Apparently miracles do happen! She talked, she listened, she explained, she debated. After all the efforts I had made to switch to the other clinic in town, I have decided to stay put.
I even learned something new, because I requested that they split my donor vials of sperm so I could do double the amount of "try's" before I run out of Sage's donor.
Every time I have gone in for my insemination they have given me a sperm count - 27 million, 75 million, etc. But what they were actually quoting me, was sperm per unit (centiliter ?) - and in a vial there is only half a unit. The time they told me 20 million was actually only 19 and a half - so I was delivered less than 10 million sperm and would have qualified for a rebate from the sperm bank - because they are supposed to deliver a minimum of 10 million!
So i had to explain the importance of communication. I then went forth and told her how in this regard I should actually explain that when I got pregnant with Sage - I didn't exactly take the drugs quite how they were prescribed - and gave my reasonings.

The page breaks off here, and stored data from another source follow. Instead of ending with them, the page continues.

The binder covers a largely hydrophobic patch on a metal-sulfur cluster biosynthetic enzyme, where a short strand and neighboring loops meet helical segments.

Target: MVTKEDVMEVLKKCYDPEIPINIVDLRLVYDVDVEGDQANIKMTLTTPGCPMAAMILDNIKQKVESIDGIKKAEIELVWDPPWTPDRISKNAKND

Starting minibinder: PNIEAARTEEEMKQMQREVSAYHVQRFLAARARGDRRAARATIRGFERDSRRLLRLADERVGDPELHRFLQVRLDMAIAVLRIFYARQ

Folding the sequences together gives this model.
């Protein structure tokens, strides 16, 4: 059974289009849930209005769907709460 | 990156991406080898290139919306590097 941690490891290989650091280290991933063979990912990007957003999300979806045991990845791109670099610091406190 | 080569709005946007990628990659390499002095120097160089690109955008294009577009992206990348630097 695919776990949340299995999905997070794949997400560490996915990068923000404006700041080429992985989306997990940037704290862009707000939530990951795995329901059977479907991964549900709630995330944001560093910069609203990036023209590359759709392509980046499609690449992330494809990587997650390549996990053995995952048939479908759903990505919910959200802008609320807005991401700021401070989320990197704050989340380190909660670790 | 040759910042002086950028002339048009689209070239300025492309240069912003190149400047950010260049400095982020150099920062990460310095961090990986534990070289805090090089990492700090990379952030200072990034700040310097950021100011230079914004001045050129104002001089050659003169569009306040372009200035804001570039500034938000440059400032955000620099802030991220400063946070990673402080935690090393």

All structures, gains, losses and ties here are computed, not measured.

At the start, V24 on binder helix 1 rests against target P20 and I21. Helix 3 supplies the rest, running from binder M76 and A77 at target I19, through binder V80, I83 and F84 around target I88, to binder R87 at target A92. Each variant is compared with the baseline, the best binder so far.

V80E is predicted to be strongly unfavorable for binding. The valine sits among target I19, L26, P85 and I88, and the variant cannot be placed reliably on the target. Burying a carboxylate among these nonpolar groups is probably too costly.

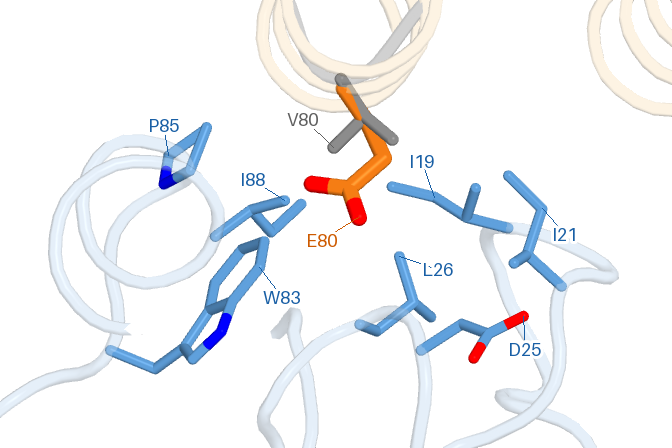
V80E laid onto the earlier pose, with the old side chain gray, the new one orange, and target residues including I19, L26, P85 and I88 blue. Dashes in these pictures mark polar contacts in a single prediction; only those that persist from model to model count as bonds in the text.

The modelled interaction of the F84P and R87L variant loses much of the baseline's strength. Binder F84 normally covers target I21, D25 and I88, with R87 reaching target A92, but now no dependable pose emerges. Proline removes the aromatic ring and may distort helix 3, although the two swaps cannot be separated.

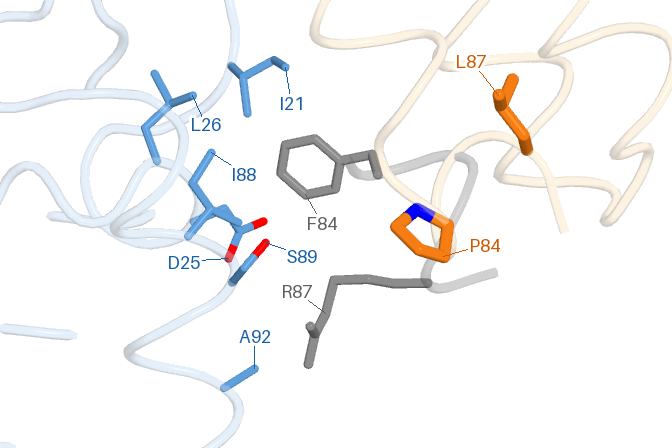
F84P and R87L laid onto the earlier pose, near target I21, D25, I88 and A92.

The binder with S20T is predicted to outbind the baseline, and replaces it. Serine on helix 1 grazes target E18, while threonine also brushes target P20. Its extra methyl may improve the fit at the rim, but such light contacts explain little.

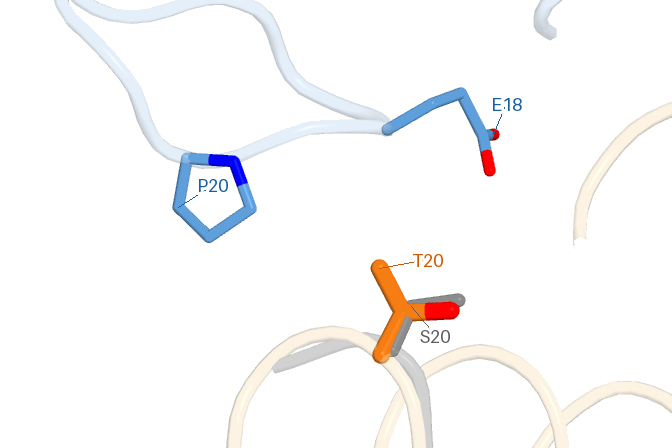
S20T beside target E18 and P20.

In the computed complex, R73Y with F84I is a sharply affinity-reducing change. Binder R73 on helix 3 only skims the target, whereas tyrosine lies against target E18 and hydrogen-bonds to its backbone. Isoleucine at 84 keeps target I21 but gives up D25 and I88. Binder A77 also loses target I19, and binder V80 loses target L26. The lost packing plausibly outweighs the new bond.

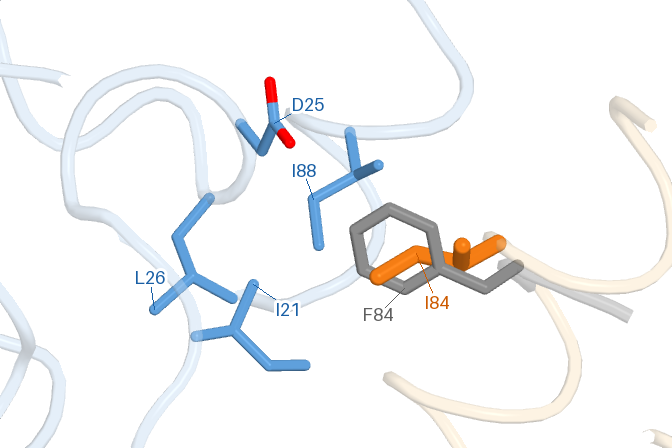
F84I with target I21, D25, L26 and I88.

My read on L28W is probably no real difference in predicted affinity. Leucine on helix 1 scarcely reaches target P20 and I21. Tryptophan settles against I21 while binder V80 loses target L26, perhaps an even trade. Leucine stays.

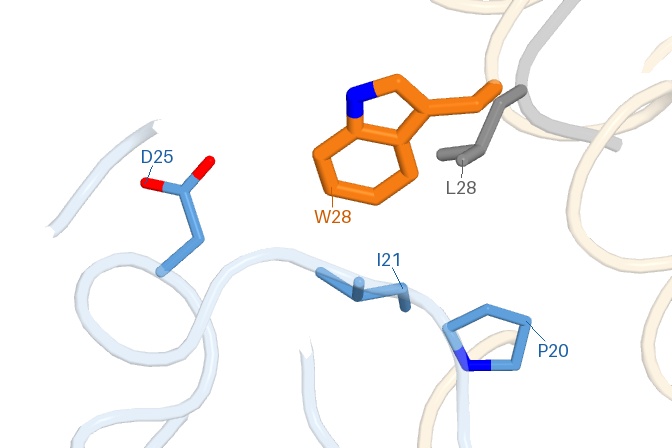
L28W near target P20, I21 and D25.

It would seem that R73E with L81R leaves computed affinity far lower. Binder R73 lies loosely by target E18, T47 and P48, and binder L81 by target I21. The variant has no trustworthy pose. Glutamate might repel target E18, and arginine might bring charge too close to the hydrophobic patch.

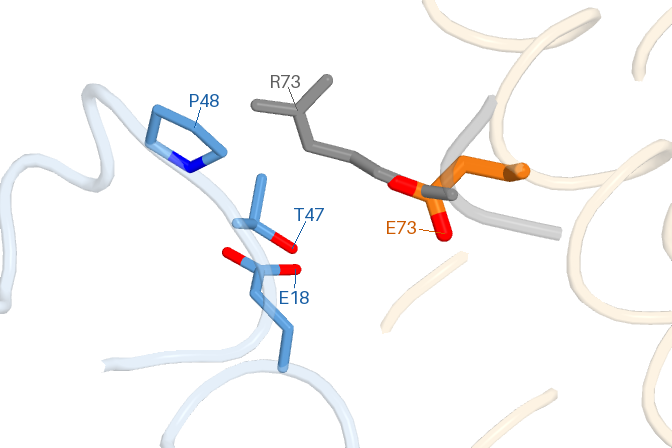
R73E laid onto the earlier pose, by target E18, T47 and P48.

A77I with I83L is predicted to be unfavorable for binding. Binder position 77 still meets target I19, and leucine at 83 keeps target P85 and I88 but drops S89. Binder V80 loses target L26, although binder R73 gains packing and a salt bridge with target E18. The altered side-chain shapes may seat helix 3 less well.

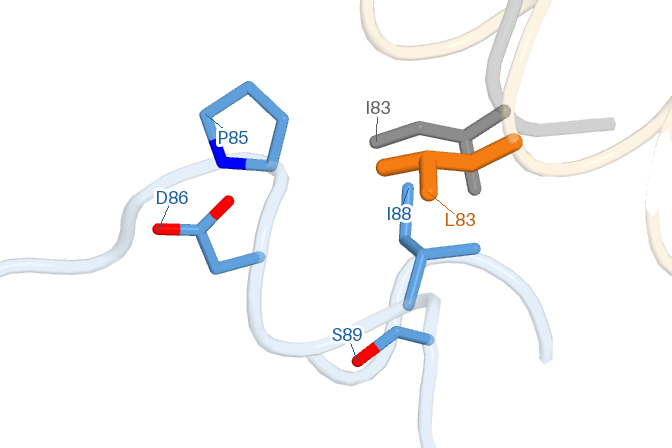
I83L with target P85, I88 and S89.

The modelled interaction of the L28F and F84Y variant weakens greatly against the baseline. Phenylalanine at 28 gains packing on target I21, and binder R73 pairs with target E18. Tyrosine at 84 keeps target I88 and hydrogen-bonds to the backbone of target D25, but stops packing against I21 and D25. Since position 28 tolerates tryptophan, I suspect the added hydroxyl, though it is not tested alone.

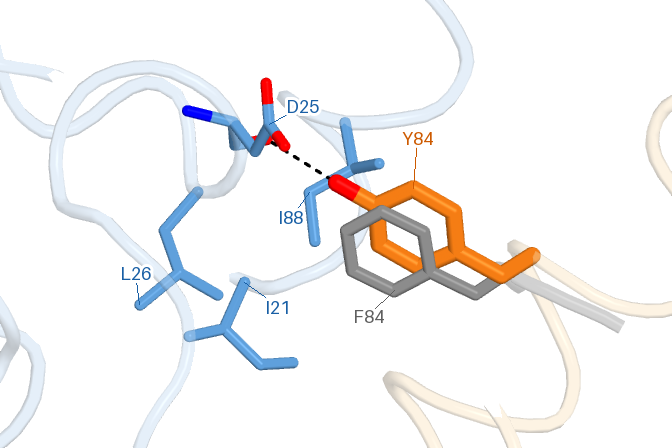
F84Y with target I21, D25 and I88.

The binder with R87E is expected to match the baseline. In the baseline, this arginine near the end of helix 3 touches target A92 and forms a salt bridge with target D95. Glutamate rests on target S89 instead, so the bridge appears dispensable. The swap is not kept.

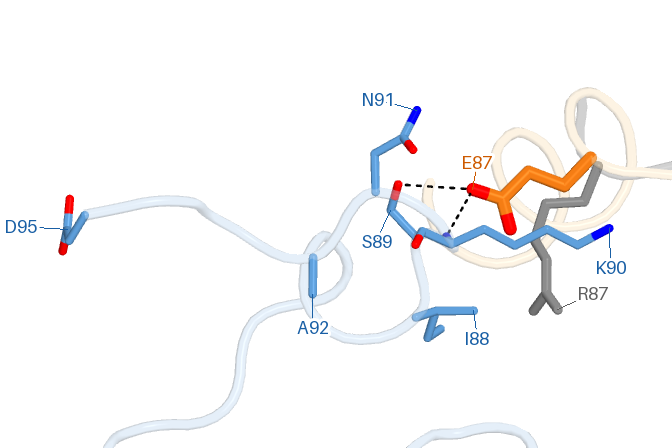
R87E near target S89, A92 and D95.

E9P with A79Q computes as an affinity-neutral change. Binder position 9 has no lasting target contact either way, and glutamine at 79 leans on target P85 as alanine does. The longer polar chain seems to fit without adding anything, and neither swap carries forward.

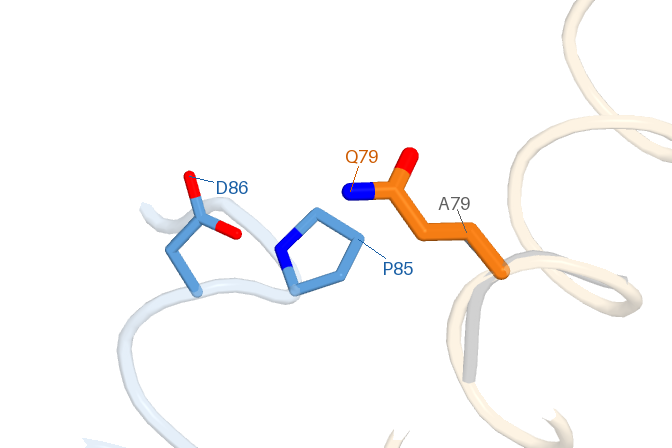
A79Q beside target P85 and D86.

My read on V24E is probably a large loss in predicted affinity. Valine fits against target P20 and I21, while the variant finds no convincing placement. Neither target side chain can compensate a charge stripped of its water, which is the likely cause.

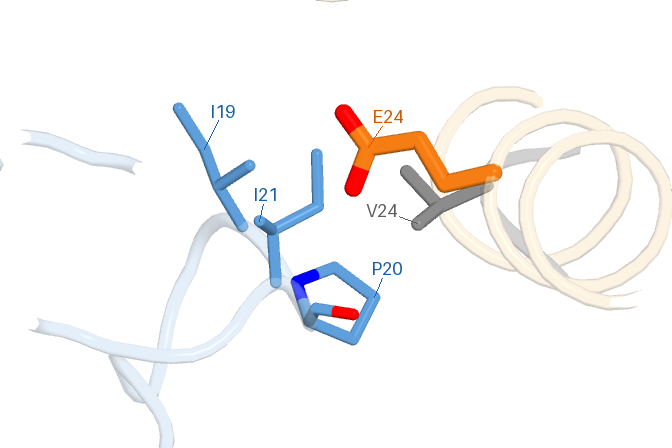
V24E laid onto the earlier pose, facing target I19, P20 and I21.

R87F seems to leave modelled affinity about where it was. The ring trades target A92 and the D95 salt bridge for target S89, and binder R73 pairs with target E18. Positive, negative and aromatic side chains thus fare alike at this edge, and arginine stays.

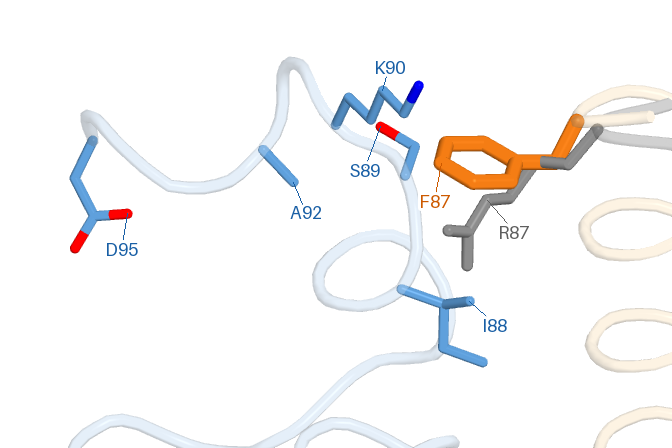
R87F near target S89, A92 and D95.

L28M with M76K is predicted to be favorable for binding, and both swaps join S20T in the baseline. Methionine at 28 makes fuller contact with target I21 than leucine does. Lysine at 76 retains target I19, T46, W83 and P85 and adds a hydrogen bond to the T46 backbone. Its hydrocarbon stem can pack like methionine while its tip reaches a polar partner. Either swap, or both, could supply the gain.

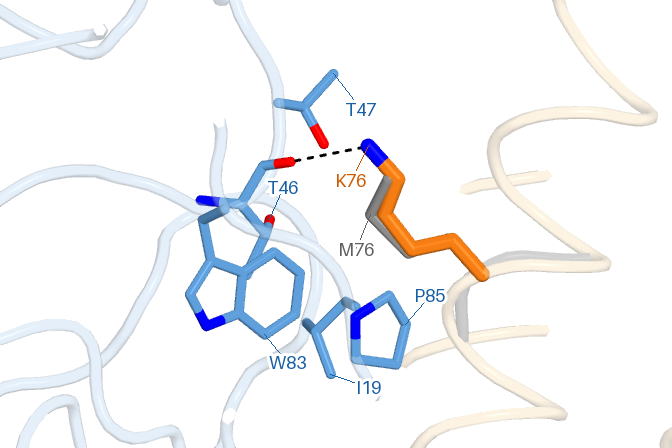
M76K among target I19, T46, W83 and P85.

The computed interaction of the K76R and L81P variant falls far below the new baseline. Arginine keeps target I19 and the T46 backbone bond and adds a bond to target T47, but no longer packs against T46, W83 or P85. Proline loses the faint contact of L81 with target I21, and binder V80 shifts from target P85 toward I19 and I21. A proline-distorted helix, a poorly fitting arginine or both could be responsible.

She took it great, and with interest.
I explained how I took only 2.5 mg or femara rather than 5, earlier injections of gonal F (didn't say I had consulted with 3 other RE's), and my reasonings for wishing to take less ovarial next time (I felt it nearly caused my ovaries to hemorrhage.) I then explained how I believed that the progesterone supplementation had not been good for me - she agreed to test me when / if I get pregnant, and supplement me with some other form of progesterone should I need it.
The whole visit was extraordinary. I don't know What has happened in her life to make her so different, but I liked it and decided to go with the flow. We also ended on a very upscale note when she explained to me how important it was that I do stop doing natural cycles because of the percentage of people she see's with no obvious reason for infertility, and the first time they do a medicated cycle they get pregnant. She explained how the boosting of the hormones increases the blood flow, and just makes it happen!

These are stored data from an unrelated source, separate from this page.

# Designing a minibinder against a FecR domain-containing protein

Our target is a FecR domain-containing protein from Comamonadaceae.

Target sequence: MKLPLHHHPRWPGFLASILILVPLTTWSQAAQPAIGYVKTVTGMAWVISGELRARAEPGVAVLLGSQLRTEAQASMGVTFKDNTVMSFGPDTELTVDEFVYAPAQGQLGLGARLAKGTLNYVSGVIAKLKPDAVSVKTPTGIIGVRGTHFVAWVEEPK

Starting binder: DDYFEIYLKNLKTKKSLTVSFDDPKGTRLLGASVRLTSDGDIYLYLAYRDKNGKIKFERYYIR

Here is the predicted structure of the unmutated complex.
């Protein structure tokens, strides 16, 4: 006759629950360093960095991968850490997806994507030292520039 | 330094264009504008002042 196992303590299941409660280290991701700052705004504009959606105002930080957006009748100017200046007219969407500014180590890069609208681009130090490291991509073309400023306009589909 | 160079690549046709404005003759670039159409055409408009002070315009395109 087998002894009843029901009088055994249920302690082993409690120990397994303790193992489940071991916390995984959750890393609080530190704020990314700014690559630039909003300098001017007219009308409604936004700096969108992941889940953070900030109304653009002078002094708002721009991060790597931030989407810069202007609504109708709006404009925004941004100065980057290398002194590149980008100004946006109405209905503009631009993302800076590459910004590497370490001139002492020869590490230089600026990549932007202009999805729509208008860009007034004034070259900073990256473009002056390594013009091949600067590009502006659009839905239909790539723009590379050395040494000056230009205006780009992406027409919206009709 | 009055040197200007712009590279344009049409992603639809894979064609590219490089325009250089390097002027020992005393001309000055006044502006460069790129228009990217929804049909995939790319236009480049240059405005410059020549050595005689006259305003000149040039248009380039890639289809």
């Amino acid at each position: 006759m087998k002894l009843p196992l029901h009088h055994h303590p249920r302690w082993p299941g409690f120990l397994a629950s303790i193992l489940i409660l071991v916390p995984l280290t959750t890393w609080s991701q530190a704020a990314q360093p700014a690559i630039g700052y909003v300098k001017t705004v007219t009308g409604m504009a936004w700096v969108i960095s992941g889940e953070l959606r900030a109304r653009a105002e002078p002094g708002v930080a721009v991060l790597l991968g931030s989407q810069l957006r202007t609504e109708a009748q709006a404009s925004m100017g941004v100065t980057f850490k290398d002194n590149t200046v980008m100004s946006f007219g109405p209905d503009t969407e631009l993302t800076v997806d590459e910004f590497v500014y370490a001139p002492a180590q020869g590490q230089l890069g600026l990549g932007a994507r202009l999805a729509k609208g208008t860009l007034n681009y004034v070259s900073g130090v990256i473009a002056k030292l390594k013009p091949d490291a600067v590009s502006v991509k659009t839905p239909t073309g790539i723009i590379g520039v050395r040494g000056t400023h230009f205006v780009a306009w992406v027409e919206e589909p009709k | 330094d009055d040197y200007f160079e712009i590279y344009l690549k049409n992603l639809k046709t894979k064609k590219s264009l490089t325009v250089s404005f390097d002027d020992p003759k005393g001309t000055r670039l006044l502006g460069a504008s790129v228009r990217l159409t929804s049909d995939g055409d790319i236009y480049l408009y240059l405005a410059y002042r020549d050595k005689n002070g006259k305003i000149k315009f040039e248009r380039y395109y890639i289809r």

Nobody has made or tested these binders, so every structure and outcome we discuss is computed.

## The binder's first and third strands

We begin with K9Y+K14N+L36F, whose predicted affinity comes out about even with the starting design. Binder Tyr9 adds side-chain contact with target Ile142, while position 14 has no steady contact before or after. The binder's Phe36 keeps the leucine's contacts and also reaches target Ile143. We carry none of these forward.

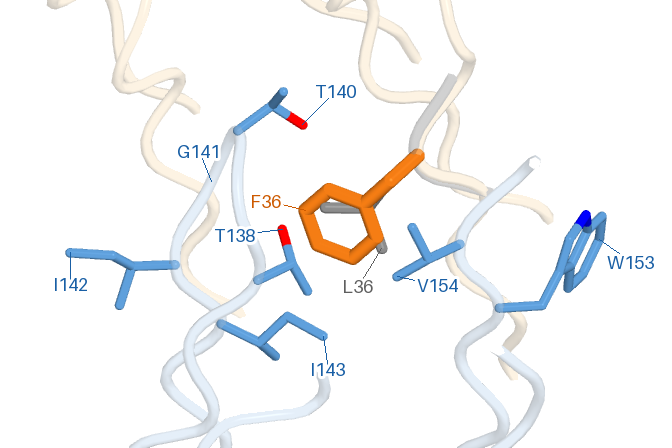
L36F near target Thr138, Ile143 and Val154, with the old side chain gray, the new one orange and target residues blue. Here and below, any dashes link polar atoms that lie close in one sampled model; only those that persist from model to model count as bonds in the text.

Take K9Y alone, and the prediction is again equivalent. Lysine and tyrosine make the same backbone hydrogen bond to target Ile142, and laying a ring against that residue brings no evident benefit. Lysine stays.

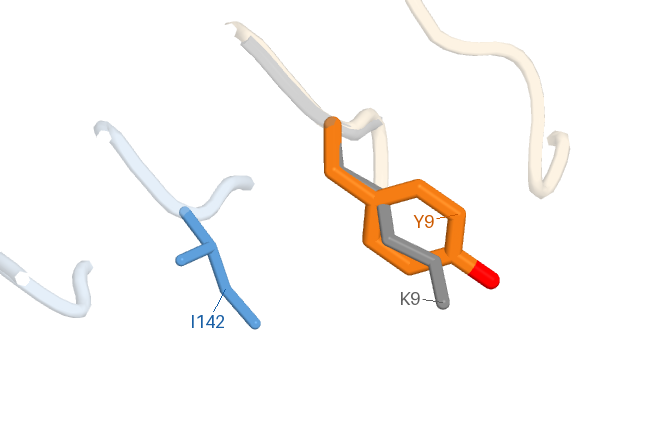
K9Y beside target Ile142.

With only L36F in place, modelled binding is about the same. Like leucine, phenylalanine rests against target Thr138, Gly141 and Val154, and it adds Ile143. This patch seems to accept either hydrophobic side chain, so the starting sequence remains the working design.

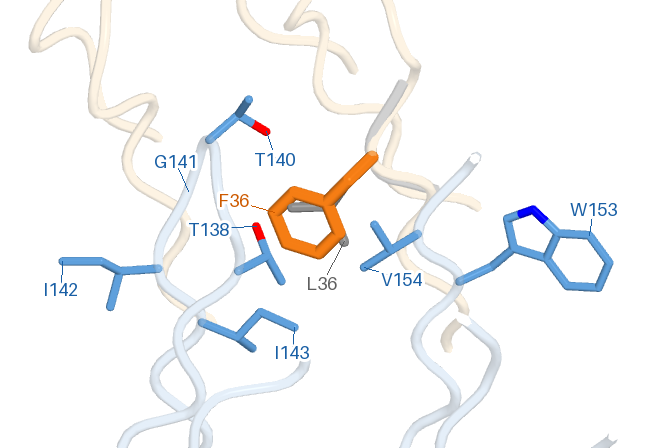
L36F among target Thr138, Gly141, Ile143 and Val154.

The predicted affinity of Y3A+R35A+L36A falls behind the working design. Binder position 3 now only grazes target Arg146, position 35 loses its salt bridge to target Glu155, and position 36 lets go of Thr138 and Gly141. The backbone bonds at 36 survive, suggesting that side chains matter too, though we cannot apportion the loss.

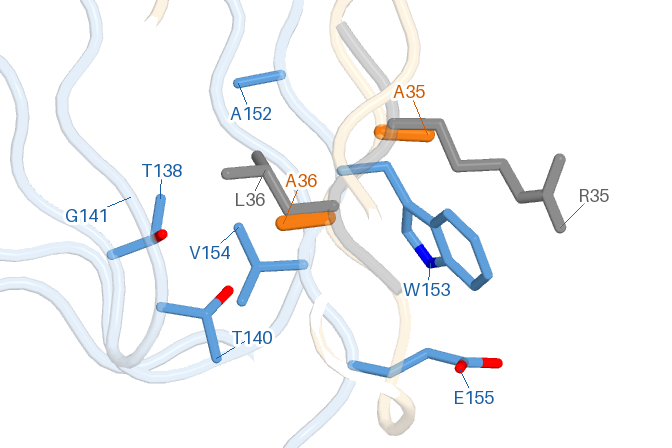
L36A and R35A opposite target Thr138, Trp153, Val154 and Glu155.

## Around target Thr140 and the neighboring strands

I felt very lucky because so many of my SMC friends get the "oh you are old your eggs aren't going to work" speech. I know I am 42 - and that I will go to donor egg if my two medicated cycles don't work (still debating an IVF). But I might as well be positive till I see how it works out.
The the icing on the cake - was that my clinic is very soon going to be partnering with one of the largest donor egg banks in the world - so I won't even have to leave town for a donor egg cycle!
The only thing holding me back at the moment is that I am packing boxes and having a very stressful time moving house. I could write a whole blog on this alone - but i won't bore you guys with it here. The only thing it means, is that I am actually quite pleased to be sitting out another cycle, so i can not be quite as stressed.
Had a 36 hours of hell, and then suddenly the world shifted and everything seems like it will be OK.